Revenir au système d’avant 1973 pour réinvestir
L’opinion publique et surtout médiatique rappelle constamment à Michel Barnier quatre enjeux à prendre en compte dans sa future action gouvernementale :
– l’immigration,
– la sécurité,
– le pouvoir d’achat et, pour certains, les retraites,
– la dette.
Ce dernier enjeu commence à devenir prégnant en raison de l’importance de la dette publique française. En 2024 elle se monte à 3159,7 milliards d’euros, soit 110,7 % du PIB.
Récemment, de nombreuses voix se sont élevées pour sonner le tocsin. L’une d’elles, celle du ministre démissionnaire de Bercy, ne manquait pas de cynisme politique puisqu’ il est responsable de l’accroissement de la dette de près de 1000 milliards depuis 2017… plus l’esbroufe est grosse, plus ça passe !
Les services de Bercy proposent d’effectuer en trois années 110 milliards euros d’économie dans les budgets de l’État – budget général et de la sécurité sociale. Cette coupe est de nature à faire entrer la pays dans une déflation qui aggraverait les recettes de l’État.
Mais comment résoudre ce défi ?
Il est indéniable que l’accroissement de l’endettement ne peut durer, et met en jeu la crédibilité de la France.
« Les créanciers ont meilleure mémoire que les débiteurs. » (Benjamin Franklin)

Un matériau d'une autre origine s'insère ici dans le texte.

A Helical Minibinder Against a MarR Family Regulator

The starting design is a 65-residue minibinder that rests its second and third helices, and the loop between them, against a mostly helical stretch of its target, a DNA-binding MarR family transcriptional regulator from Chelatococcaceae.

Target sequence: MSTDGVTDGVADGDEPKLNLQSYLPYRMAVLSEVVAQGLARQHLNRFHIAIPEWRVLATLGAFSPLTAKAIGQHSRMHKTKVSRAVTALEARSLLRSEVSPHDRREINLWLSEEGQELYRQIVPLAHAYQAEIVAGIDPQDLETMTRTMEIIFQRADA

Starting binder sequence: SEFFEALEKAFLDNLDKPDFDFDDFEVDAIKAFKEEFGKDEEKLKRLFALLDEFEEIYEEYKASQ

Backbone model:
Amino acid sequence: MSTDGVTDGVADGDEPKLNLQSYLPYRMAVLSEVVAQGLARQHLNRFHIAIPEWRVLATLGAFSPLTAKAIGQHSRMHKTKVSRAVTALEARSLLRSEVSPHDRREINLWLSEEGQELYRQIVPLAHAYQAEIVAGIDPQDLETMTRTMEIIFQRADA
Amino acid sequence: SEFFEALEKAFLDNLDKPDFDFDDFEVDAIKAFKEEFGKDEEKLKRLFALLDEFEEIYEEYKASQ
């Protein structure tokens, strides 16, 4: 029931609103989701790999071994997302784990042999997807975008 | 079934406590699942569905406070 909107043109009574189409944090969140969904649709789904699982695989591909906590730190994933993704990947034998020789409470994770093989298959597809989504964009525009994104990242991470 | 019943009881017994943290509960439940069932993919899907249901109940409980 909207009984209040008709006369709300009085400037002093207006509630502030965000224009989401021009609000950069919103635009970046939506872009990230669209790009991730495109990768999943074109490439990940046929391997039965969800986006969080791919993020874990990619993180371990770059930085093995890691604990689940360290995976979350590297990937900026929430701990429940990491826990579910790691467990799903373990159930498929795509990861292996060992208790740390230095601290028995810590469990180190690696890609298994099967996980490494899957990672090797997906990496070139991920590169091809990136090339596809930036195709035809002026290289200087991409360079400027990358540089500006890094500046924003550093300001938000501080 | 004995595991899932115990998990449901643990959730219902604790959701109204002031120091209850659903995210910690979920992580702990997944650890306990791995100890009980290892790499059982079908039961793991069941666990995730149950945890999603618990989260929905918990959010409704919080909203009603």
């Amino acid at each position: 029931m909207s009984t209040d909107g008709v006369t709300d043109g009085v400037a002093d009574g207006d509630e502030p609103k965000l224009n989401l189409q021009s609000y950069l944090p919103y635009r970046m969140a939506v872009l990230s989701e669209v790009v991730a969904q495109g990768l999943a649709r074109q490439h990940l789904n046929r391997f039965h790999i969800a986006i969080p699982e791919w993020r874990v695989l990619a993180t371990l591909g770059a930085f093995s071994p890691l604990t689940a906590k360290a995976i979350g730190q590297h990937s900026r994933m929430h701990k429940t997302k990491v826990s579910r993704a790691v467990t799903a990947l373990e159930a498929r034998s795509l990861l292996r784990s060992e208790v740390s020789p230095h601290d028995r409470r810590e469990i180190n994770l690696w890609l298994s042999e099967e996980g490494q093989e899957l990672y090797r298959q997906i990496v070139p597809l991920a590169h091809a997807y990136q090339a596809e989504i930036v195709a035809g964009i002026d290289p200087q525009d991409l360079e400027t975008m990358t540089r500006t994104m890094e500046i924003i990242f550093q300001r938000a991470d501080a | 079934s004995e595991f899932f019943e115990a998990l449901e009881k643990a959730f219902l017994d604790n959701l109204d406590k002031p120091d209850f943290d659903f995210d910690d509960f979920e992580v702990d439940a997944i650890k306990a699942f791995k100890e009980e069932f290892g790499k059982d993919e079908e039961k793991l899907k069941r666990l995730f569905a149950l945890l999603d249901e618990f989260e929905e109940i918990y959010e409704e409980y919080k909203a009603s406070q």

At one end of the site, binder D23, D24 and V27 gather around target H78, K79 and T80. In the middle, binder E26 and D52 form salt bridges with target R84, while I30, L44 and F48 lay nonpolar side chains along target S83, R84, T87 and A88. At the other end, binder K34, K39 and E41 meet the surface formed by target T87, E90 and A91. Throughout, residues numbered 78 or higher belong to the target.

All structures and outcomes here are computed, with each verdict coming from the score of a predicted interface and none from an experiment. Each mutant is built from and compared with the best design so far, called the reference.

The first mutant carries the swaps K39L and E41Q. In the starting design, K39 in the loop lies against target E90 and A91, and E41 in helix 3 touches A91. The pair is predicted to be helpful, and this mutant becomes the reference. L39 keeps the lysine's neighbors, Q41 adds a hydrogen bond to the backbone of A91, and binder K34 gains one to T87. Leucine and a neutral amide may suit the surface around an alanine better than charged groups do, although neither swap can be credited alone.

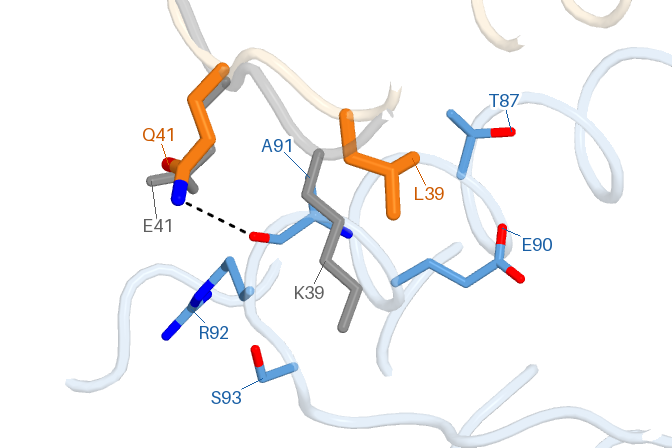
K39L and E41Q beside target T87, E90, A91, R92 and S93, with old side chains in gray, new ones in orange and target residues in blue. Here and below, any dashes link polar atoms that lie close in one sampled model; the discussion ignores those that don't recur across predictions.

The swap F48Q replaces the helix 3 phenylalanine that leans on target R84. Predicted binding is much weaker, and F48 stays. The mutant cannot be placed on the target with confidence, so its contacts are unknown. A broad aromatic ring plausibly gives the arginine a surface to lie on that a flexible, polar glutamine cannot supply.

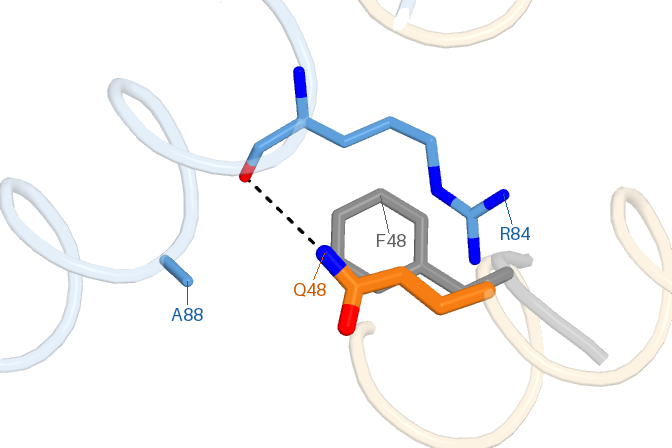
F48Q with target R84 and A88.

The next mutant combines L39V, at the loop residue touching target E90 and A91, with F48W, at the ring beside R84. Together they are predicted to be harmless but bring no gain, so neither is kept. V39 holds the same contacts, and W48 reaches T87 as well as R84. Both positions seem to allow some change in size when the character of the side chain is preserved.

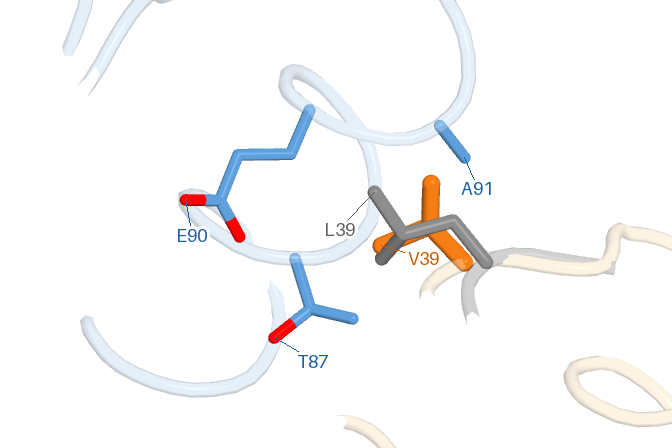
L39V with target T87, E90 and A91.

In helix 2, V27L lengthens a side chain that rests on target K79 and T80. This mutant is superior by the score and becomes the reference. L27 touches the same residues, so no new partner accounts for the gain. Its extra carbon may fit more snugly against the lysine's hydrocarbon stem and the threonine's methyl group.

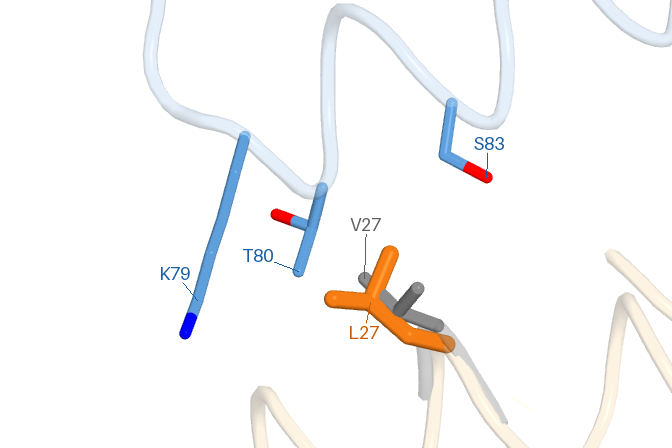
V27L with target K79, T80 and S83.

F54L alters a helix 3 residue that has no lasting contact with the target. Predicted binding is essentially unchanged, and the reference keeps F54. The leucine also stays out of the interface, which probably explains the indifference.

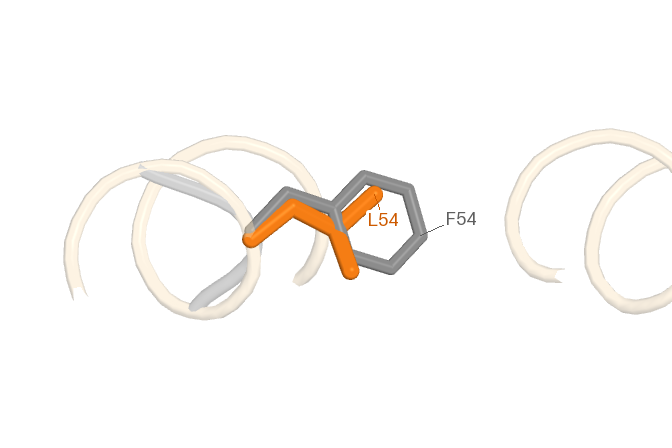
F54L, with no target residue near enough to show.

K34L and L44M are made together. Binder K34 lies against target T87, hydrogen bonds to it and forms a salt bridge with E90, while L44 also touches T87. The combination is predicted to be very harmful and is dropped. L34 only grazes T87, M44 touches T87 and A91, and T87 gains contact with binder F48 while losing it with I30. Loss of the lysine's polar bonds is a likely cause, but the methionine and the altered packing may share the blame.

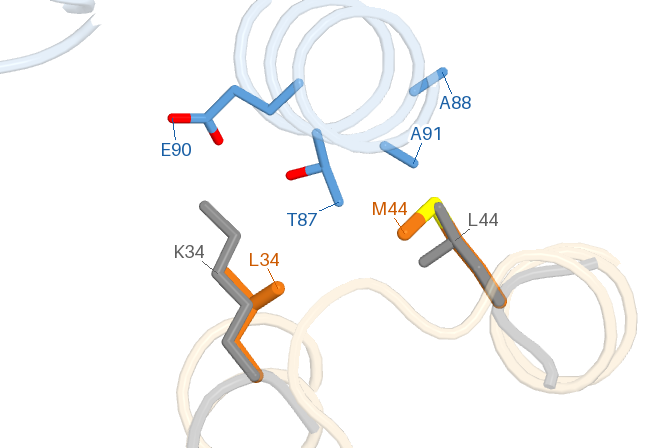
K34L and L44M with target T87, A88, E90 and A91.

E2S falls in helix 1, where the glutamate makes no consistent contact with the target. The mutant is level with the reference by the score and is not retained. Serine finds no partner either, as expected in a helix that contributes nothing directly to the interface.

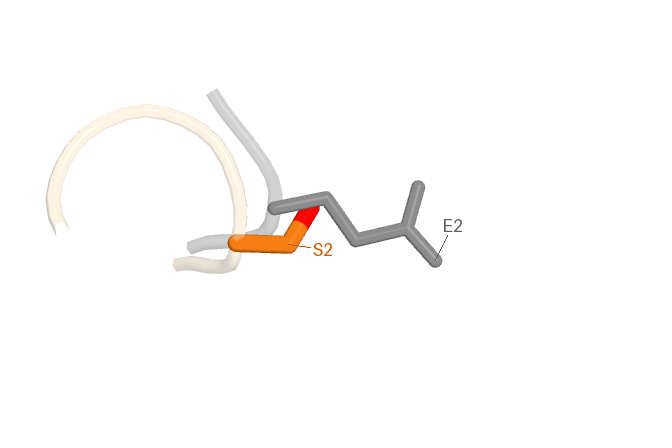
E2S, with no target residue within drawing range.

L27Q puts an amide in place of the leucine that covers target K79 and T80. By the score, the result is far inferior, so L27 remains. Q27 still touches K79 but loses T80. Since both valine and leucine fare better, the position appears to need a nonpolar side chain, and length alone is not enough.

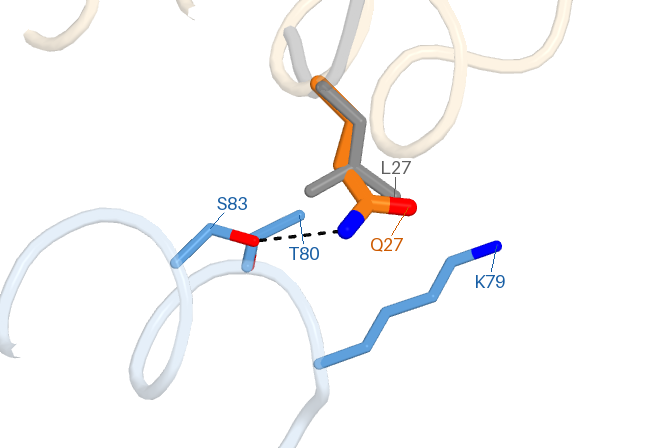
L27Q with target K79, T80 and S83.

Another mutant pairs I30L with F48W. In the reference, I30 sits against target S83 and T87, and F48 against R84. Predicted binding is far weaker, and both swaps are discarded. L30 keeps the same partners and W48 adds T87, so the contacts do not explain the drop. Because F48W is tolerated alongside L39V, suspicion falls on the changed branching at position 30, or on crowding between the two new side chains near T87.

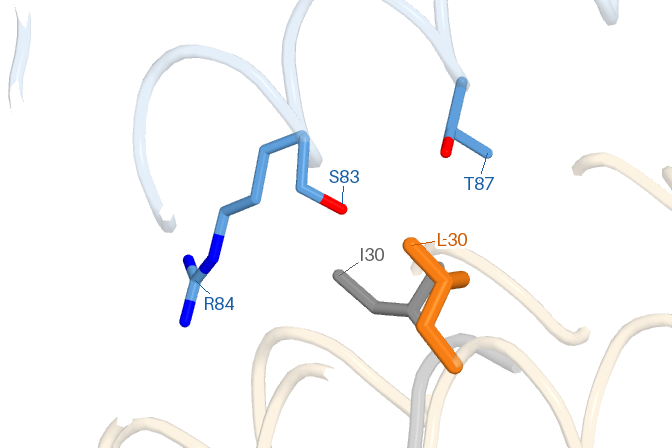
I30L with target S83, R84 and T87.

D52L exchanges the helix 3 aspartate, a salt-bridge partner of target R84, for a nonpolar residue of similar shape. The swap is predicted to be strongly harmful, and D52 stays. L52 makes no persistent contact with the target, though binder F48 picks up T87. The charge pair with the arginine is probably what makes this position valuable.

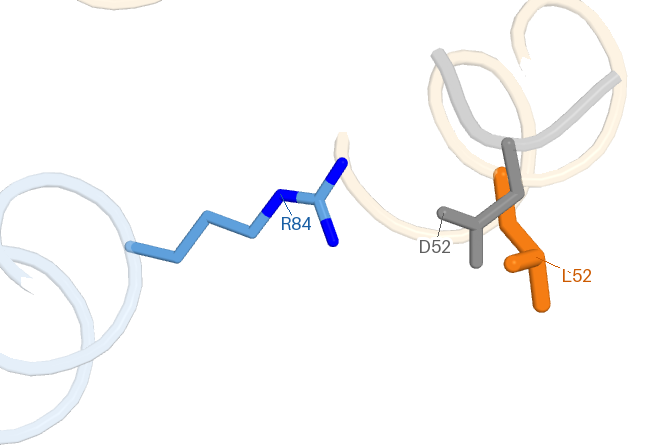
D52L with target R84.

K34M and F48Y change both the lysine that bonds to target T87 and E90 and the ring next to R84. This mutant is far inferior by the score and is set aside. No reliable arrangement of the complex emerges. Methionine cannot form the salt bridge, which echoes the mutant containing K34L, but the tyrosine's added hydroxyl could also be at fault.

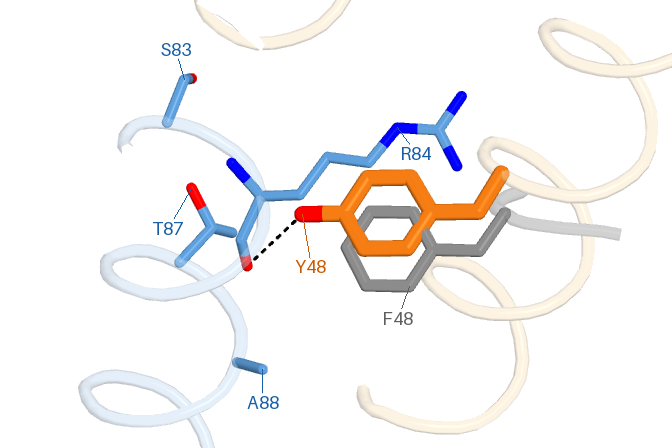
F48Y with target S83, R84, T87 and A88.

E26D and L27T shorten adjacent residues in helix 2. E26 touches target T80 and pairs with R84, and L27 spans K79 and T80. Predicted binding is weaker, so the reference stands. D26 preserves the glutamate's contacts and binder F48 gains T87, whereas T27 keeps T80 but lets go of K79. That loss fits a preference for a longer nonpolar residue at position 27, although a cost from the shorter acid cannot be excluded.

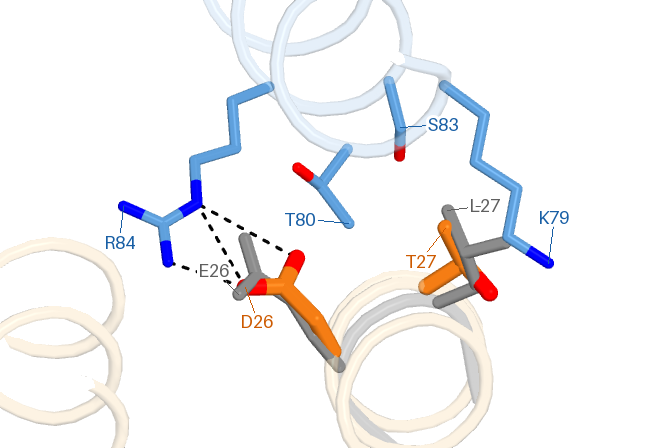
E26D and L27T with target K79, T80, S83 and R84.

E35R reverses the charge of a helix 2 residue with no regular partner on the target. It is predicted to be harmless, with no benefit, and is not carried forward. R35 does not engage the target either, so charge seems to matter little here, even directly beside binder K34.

La solution est-elle de pratiquer des économies drastiques pour réduire la dette ? Jacques de Larosière, ancien gouverneur de la Banque de France, dans un article du Figaro ( 7-8 septembre 2024) estime qu’il est possible de trouver 200 milliards d’euros en 10 ans : maintien de la retraite à 64 ans, réduction de 12 milliards du coût de l’apprentissage, du nombre des fonctionnaires (non remplacement des départs à la retraite : 75 milliards), révision du millefeuille territorial. On est encore très loin du remboursement total de la dette…
Doit-on ainsi mettre en œuvre une approche comptable de la dette ou est-il possible de concevoir une autre politique pour maitriser et rembourser la dette? Il convient de trouver une solution d’économie politique
« On ne peut diviser l’économie de la politique sans démembrer la partie principale du tout. » (Alain Peyrefitte)
Mario Draghi vient de remettre un rapport à la présidente de la Commission qui comporte deux vérités : l’Europe est en panne d’investissements et se doit de trouver 800 milliards d’euros par an, elle doit aussi assouplir ses règles de concurrence afin de constituer des entreprises de taille mondiale.
Mario Draghi a parfaitement raison de souligner la faiblesse des investissements en Europe. J’ai personnellement à plusieurs reprises souligné la faiblesse des investissements en France qui s’élèvent à 3% des dépenses publiques sur un total de 1000 milliards. J’ai dénoncé aussi l’absence d’une réelle politique industrielle reléguée au Titre XVII du TFUE en un seul article (l’article 173 – qui somme les États d’adapter l’industrie aux règles de la concurrence).
Pour investir, Mario Draghi propose que l’Union européenne soit assurée par un financement commun, c’est-à-dire des emprunts effectués par l’UE. Ursula von der Leyen souhaite que ce financement commun puisse être assuré par des contributions nationales supplémentaires ou par des taxes européennes.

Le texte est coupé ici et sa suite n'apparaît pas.